- Original title: پیاری مونا
- Written by: Haseeb Ahmed
- Directed by: Ali Hasan
- Starring: Sanam Jung; Adeel Hussain; Mashal Khan; Adnan Jaffar; Hunbal Khan;
- Opening theme: Sar Pe Mere Hai Ab Khula Aasmaan by Annural Khalid
- Composer: Adrian David Emmanuel
- Country of origin: Pakistan
- Original language: Urdu
- No. of episodes: 24

Production
- Executive producer: Momina Duraid
- Editor: Muhammad Mustafa Majeed
- Camera setup: Multi-camera
- Production company: MD Productions

Original release
- Network: Hum TV
- Release: 19 January – 6 July 2023

= Pyari Mona =

Pakistani television series

Pyari Mona is a Pakistani television series directed by Ali Hasan. It features Sanam Jung in the titular role along with Adeel Hussain, Sabeeka Imam, Mashal Khan and Adnan Jaffar in prominent roles. It first aired on Hum TV from 19 January 2022. It focuses on body shaming and revolves around the struggle of an overweight girl.

== Plot ==

After moving from Karachi to Lahore, Mona does a number of jobs despite hailing from an affluent family and then looks for another after quitting the previous one. She wants to work as her passion but her mother doesn't like it and wants her to marry a suitable guy and is also worried due to her overweight. Her father however supports her through thick and thin and ensures she helps when she decides to come back to Karachi and start a business here.

Her worried mother and health conscious brother-in-law just see her as an overweight girl. Her fitness freak brother-in-law Babar at times controls her sister Samia as well and bullies her. She observes some health problems but ignores them due to Babar's attitude, resulting her death. After Samia's death, Mona is persuaded to marry Babar so that she can take better care of her niece, Ayaan. She gets caught in a loveless marriage while Babar on the other hand remains egoistic and self-centred despite his wife's death. He then begins an affair with a supermodel Zee with whom he works.
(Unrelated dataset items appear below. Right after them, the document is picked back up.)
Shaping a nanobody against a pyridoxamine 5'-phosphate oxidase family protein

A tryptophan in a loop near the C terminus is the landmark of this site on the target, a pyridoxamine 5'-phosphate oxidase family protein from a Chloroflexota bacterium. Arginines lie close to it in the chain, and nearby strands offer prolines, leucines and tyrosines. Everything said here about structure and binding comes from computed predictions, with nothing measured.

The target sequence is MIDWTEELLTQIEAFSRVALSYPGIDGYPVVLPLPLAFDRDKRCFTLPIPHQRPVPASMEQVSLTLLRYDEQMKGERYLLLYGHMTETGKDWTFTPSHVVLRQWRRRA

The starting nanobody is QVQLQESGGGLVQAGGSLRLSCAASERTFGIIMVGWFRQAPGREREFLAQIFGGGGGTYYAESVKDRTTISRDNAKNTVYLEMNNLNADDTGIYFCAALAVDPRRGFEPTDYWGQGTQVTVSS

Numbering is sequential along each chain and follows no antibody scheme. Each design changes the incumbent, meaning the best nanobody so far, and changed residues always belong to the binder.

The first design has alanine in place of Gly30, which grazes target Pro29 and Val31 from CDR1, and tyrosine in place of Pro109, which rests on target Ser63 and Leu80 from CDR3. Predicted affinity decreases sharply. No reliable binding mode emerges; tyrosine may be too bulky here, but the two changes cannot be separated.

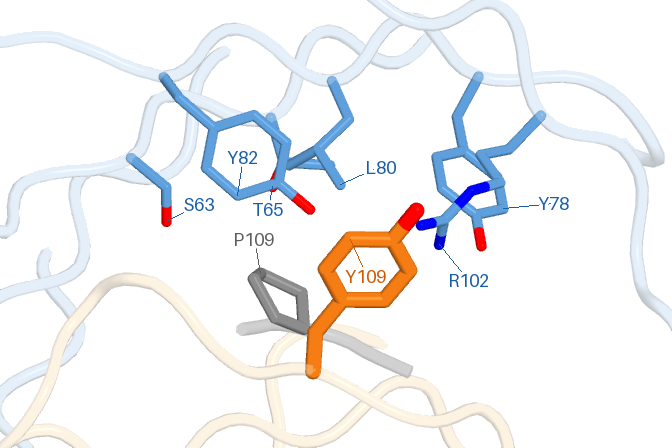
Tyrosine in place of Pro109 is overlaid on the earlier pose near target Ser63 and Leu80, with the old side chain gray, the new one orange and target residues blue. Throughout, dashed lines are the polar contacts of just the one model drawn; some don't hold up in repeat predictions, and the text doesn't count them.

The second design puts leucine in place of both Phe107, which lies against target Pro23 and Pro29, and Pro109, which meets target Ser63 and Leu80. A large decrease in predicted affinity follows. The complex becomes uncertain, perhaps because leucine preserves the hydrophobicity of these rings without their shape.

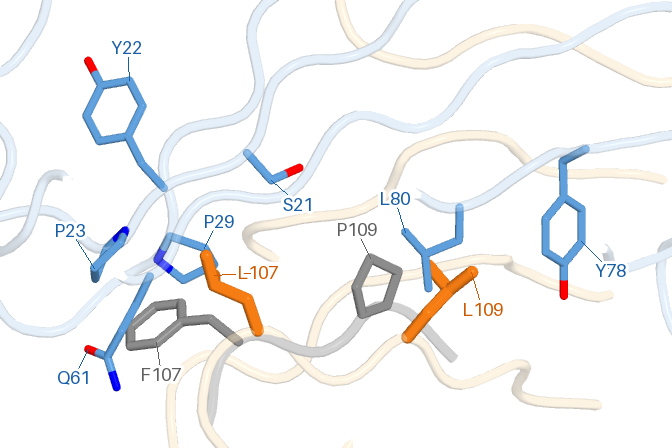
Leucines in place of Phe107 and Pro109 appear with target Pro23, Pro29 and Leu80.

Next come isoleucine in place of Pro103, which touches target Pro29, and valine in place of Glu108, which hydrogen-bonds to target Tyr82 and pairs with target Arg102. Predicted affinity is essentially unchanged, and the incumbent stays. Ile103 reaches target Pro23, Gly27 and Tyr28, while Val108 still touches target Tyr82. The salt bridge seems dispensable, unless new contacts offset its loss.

He blames Mona again when some of his pictures with Zee go viral.

== Cast ==

- Sanam Jung as Mona Khalid
- Hunbal Khan as Irfan
- Adeel Hussain as Babar
- Sabeeka Imam as Samia
- Mashal Khan as Zee
- Uzma Beg as Shaista
- Adnan Jaffar as Khalid
- Salma Asim as Lubna
- Shaheen Khan as Irfan's mother
- Noreen Gulwani as Kinza
- Khadija Shahbaz as Ayaan

== Production ==

The first teaser of the show was released on Hum TV's official pages and was met with positive reviews for its unconventional storyline and relatable character portrayal. However, it later garnered criticism due to the casting of Sanam Jung, who is not plus size and wore a fatsuit to portray the character. Jung later gave a statement explaining as to why she wore the fat suit and clarified that she did in fact gain weight to fit the role but was restricted to 5-7kgs due to health conditions.